An animated neon Heinz Ketchup bottle that was once on the company's North Side factory in Pittsburgh, now sits atop the Senator John Heinz History Center in Pittsburgh, Thursday, Feb. 14, 2013. Billionaire investor Warren Buffettís Berkshire Hathaway and its partner on the deal, 3G Capital, is dipping into the ketchup business as part of a $23.3 billion deal to buy the Heinz ketchup company. (AP Photo/Gene J. Puskar)

"Investors are being confronted with a string of mergers and acquisitions and leveraged buyouts," which means more companies are taking on big debts and pushing "aggressive financial policies," warns Peter N. Ribgy, analyst at Standard & Poor's Ratings Services, in a report to clients today.

Dealmakers on Wall Street and lawyers like Philadelphia-based Dechert LLP's D.C.-based M&A antitrust team are raking in fat fees on all these deals. The Dechert team headed by Paul T. Denis and ex-FTC lawyer James A. Fishkin are antitrust counsel to Office Max in its $2.3 billion merger with Office Depot, to US Airways in its $11 billion merger with American Airlines, and to Medco in last year's $29 billion merger with Express Scripts Inc.

For stock-watchers who gathered at the Consumer Analysts of Greater New York's yearly conclave, last week's planned $23 billion+ takeover of Pittsburgh condiment maker Heinz by Warren Buffett's Berkshire Hathaway raises the "inevitable question" of "Who's Next?" writes Jonathan Feeney, food company analyst at Janney Capital Markets in Philadelphia, in a report to clients today.

But "we think the specifics of the deal," which would push Heinz's fat cash flow into a big dividend hose to be piped into preferred shareholder pockets, "makes a statement about the value" of steady consumer-based cash flow and cheap U.S. financing rates, more than it tells about the growth and profit potential of the U.S. food business, Sweeney warned. 
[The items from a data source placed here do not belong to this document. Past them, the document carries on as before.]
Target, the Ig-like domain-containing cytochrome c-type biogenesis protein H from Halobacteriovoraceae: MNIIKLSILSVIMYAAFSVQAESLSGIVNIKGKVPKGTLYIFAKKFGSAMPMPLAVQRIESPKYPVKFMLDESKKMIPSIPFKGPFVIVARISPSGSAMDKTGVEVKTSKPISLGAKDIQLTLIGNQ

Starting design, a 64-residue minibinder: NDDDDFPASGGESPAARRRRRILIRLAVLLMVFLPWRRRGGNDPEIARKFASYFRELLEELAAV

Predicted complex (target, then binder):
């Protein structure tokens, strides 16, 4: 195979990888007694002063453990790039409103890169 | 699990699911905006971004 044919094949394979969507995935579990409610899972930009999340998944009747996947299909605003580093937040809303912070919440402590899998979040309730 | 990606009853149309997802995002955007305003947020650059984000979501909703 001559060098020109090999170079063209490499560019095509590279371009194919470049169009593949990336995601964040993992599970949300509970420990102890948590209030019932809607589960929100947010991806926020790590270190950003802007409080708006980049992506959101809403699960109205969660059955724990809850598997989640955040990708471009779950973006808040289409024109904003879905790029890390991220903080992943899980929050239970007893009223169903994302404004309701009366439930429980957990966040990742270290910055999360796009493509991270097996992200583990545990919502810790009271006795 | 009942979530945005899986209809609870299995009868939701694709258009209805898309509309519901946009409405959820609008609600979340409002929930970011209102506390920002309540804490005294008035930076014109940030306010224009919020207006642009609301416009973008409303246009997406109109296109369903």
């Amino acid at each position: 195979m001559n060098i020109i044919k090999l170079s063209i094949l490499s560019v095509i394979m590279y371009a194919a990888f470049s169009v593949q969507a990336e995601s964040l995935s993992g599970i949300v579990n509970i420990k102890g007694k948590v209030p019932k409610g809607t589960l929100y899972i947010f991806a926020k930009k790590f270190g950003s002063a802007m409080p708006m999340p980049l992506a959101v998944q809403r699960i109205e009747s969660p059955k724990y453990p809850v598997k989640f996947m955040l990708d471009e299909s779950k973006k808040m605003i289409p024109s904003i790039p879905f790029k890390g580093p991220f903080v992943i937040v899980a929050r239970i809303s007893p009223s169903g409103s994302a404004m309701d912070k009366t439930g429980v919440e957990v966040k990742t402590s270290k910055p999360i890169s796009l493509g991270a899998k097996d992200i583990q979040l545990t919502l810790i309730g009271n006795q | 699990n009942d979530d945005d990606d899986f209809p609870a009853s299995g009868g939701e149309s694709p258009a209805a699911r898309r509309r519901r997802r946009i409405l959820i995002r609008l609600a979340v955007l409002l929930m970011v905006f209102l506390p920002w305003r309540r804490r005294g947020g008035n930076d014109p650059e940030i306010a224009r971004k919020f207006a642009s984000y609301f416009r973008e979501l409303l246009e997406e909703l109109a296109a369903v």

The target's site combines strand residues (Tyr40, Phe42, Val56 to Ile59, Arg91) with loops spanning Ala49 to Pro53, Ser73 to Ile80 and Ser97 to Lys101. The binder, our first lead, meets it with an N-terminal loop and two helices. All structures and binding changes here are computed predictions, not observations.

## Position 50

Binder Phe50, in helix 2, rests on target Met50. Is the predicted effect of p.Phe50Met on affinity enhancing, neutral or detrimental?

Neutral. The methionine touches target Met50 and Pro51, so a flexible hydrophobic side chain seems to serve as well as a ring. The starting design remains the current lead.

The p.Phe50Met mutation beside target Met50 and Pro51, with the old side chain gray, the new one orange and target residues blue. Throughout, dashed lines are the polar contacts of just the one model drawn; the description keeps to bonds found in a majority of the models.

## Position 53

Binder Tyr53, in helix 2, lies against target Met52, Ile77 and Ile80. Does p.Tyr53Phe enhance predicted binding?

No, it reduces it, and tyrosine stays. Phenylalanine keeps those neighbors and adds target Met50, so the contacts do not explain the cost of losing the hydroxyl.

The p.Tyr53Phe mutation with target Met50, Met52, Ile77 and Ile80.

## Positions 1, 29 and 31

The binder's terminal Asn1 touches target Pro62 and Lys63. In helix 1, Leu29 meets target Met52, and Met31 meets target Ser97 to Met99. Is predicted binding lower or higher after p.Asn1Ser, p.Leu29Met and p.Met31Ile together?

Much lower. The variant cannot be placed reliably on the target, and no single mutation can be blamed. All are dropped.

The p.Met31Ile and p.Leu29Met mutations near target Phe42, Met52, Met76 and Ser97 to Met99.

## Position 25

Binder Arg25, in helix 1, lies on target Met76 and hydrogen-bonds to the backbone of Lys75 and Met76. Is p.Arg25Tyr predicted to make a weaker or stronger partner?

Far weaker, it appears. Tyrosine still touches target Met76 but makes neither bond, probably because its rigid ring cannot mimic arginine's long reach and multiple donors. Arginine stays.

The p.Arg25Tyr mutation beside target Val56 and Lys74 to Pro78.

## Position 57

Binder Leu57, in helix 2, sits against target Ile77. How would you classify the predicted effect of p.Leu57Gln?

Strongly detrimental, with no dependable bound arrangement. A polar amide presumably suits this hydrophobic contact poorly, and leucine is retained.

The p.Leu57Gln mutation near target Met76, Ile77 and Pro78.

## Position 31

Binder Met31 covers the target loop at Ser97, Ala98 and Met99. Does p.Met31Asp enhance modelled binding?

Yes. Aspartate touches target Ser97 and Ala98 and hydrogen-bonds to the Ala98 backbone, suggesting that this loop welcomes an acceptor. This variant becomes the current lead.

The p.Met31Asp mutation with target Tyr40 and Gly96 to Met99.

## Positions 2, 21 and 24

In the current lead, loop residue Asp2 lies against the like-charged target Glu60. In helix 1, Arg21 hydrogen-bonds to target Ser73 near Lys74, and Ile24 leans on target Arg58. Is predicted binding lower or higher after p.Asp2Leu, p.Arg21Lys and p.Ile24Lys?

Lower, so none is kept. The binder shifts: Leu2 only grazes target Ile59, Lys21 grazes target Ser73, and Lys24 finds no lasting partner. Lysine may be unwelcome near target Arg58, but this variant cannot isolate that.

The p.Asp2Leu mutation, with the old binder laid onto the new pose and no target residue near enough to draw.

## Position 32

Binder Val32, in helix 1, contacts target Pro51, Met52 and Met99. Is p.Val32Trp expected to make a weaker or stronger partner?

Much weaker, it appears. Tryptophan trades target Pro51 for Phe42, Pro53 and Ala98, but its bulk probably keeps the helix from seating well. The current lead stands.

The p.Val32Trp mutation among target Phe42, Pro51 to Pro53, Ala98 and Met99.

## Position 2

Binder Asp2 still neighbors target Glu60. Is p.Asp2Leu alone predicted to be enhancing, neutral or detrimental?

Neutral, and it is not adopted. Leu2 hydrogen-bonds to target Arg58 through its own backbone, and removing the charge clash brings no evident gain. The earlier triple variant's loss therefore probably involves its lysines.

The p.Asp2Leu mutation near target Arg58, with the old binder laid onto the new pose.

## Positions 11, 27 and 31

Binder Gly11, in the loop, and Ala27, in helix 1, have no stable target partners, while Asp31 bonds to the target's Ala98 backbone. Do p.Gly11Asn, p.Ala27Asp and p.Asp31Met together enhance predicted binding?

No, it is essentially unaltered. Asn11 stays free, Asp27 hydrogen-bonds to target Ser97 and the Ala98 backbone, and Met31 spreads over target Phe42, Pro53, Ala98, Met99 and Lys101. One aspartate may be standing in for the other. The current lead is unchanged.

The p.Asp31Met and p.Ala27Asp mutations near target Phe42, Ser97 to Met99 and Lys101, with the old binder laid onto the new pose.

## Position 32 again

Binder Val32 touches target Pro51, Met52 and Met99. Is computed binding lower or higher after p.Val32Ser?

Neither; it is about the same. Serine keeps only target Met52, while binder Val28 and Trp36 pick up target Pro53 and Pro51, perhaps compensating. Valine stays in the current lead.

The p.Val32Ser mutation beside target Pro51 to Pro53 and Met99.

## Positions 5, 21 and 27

As his colleague Mark Kalinowski has observed, the Social Security tax increase has forced middle-class consumers to "respond to the payroll shock by eating more meals at home" and not in restaurants.

Beyond Heinz, cash-rich foodmakers like ConAgra and Smucker may become similarly inviting financial targets "in a capital market that is yield-starved and newly worried about inflation," Feeney added. Indeed, since world grain costs are trending down, food looks like an inflation hedge at the moment, even if sales are sluggish. 
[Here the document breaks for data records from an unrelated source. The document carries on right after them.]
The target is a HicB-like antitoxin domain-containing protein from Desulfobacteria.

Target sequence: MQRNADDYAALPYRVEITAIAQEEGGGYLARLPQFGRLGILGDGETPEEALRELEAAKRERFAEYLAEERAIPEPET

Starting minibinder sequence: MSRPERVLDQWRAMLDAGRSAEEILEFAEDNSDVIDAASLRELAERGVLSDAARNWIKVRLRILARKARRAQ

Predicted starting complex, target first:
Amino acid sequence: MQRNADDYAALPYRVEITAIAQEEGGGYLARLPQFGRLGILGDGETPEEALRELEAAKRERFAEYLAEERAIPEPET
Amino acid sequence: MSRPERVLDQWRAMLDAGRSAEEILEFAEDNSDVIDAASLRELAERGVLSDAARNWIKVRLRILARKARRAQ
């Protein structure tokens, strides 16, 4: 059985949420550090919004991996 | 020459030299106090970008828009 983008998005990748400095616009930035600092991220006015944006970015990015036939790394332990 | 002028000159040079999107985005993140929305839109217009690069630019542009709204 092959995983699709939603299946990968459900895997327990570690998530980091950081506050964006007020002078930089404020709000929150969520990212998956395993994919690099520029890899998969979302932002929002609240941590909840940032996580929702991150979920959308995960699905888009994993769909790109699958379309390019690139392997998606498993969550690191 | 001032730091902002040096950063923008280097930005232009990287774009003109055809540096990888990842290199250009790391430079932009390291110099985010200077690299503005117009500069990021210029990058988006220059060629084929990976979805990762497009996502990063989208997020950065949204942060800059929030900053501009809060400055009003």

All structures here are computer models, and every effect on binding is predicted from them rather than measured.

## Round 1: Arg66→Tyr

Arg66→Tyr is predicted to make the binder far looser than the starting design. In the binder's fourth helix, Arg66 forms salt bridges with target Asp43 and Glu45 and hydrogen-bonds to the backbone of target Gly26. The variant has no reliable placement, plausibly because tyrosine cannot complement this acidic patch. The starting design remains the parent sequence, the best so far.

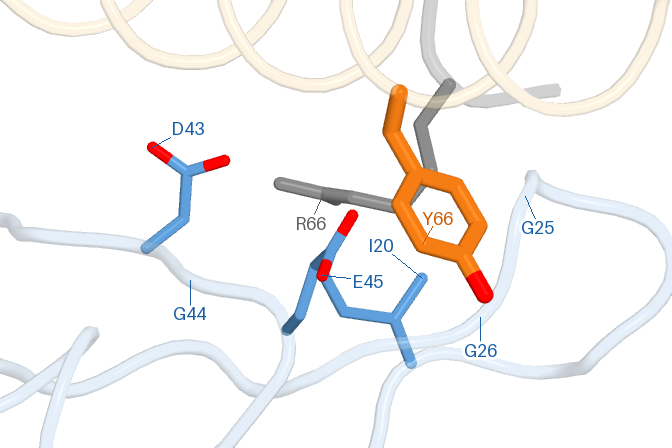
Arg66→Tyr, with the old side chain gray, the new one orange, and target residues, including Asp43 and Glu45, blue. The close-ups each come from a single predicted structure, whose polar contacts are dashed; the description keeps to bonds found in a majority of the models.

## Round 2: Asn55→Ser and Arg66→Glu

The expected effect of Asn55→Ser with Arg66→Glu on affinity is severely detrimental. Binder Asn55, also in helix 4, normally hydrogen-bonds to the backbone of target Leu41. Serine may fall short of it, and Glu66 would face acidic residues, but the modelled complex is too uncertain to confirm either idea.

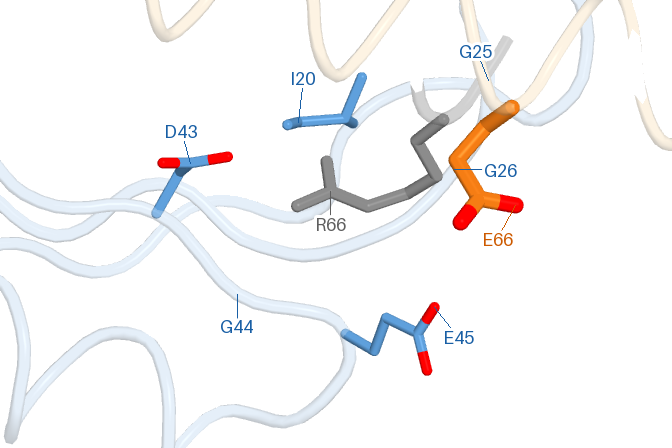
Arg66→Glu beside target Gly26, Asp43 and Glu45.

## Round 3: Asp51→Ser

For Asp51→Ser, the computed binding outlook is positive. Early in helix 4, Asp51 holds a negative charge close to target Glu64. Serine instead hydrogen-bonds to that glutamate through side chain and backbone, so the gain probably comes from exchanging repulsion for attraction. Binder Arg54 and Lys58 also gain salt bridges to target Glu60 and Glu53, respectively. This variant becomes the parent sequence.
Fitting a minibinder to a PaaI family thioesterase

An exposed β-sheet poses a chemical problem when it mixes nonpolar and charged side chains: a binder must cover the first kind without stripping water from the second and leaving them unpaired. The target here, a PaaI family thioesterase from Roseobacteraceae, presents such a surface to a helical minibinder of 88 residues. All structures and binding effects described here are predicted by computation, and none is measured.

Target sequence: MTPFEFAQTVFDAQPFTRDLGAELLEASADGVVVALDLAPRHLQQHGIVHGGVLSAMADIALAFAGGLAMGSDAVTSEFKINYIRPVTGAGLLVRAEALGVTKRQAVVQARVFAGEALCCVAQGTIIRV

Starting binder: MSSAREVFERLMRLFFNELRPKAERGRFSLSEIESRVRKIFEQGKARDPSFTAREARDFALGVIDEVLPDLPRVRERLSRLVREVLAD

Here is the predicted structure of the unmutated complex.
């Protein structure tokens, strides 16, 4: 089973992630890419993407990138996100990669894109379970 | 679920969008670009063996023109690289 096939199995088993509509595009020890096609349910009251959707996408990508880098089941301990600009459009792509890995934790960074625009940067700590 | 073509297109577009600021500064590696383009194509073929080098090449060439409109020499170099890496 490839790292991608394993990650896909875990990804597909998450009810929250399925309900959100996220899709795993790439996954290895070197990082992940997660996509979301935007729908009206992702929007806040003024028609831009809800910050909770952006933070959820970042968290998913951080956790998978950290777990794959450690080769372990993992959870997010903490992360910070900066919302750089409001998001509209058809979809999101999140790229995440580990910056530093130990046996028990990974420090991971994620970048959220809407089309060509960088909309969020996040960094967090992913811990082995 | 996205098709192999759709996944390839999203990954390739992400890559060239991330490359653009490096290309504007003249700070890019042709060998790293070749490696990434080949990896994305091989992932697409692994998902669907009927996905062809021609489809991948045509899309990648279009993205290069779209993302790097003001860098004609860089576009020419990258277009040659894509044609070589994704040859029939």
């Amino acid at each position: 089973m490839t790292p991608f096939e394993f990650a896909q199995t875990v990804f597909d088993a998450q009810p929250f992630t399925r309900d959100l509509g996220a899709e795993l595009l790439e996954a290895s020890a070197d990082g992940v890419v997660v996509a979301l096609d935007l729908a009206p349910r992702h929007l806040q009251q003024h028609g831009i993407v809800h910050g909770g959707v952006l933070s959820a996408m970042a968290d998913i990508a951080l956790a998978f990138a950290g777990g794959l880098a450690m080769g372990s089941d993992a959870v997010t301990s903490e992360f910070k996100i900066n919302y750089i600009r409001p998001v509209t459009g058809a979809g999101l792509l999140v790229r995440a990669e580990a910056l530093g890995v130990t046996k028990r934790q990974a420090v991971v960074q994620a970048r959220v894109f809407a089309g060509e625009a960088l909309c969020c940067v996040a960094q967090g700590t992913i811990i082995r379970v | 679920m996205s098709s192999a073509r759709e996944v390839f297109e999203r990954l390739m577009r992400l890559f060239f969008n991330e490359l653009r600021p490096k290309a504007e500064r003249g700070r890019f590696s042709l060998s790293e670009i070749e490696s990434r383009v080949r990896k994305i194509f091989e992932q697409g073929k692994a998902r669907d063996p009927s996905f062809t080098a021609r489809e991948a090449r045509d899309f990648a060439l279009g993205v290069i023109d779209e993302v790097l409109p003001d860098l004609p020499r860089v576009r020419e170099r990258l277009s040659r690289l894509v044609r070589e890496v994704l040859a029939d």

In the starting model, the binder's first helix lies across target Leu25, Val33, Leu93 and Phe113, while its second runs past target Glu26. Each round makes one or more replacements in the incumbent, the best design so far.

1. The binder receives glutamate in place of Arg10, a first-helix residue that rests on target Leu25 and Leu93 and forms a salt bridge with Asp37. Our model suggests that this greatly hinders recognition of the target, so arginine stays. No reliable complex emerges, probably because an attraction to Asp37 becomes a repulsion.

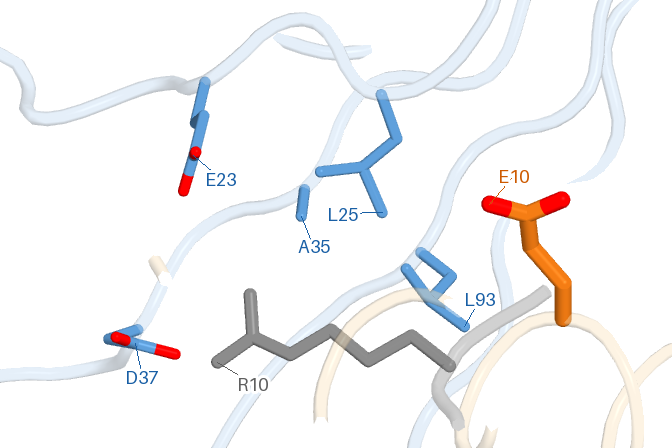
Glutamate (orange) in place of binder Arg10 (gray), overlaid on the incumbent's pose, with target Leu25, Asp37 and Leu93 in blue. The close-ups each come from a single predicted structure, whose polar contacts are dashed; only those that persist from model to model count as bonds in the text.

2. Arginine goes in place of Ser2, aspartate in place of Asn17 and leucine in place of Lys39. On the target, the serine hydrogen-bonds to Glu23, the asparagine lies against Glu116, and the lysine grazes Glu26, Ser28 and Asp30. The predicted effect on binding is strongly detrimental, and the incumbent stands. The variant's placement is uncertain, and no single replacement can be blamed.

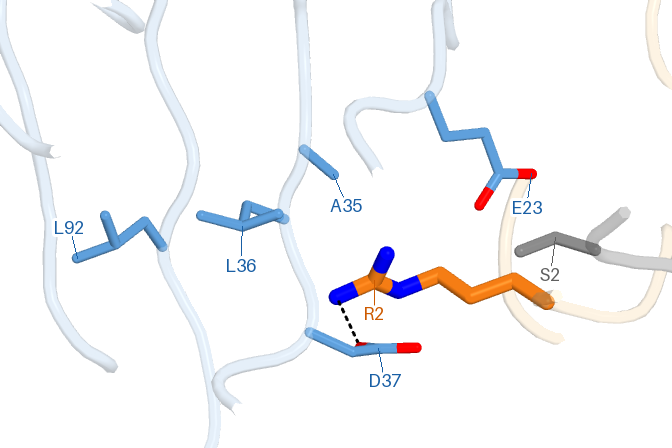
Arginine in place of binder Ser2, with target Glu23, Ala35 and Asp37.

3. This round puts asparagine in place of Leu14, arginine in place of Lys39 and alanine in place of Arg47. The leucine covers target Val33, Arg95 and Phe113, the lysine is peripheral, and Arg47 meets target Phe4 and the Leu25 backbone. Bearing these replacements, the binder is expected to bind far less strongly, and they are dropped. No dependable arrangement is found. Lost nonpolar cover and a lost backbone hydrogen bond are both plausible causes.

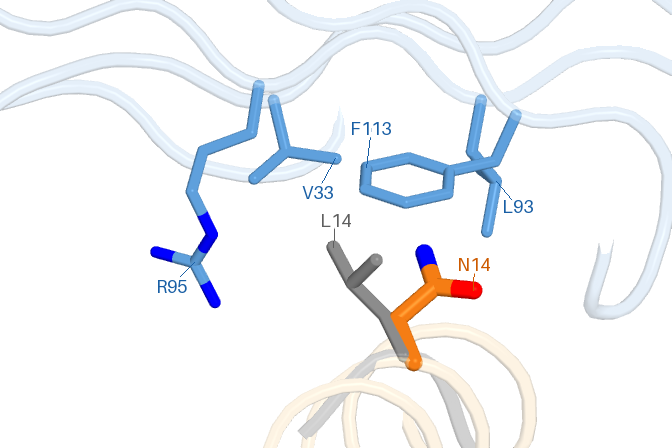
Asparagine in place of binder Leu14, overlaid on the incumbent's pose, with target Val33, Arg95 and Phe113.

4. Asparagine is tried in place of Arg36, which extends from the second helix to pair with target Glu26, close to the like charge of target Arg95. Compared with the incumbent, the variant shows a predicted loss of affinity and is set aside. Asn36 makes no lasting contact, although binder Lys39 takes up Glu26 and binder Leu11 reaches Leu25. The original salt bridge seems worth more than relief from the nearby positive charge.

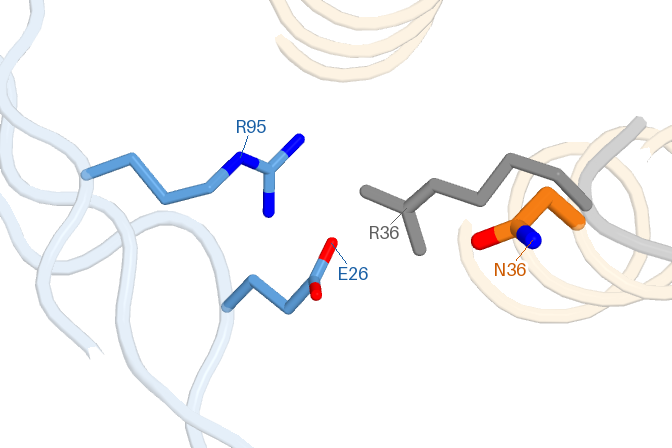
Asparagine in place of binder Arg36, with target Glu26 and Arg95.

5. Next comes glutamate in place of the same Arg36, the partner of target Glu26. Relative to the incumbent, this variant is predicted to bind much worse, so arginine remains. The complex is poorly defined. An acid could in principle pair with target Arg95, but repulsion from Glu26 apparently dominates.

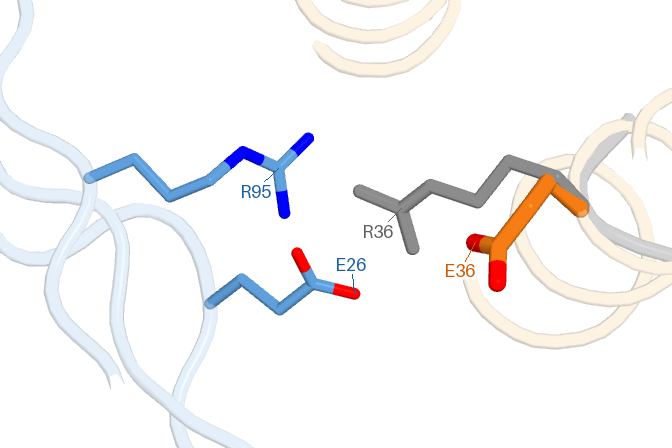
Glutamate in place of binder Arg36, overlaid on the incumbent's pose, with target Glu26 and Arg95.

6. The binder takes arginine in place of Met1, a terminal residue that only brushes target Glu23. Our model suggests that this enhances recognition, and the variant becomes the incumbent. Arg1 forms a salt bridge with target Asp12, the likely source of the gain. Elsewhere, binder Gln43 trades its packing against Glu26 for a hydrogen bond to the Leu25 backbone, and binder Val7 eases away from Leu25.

Buffett's Berkshire has made another big consumer bet, boosting its share in Wells Fargo & Co., the dominant bank in Philadelphia and many other cities and the nation's biggest mortgage lender, notes Jack Chen in an item for SNL Securities. By contrast, Berkshire has cut back on US Bancorp and Visa Inc.

Among small and midsized U.S. companies, acquisitions worth $10 million-$250 million jumped to 89 in the fourth quarter, up from just 57 in the same period in late 2011, and 30 in the third quarter of 2012, reports GF Data Resources, the West Conshohocken venture owned by Philly investment banker Andy Greenberg and B. Graeme Frazier IV, which surveys 200 mid-market investment banks every quarter.

Greenberg credits cheap debt and fear of higher taxes, especially by family-owned firms, for the late-year deal surge. Small and mid-market deals have slowed since Dec. 31, he added: "Our sense is the market will be taking a few months to reload."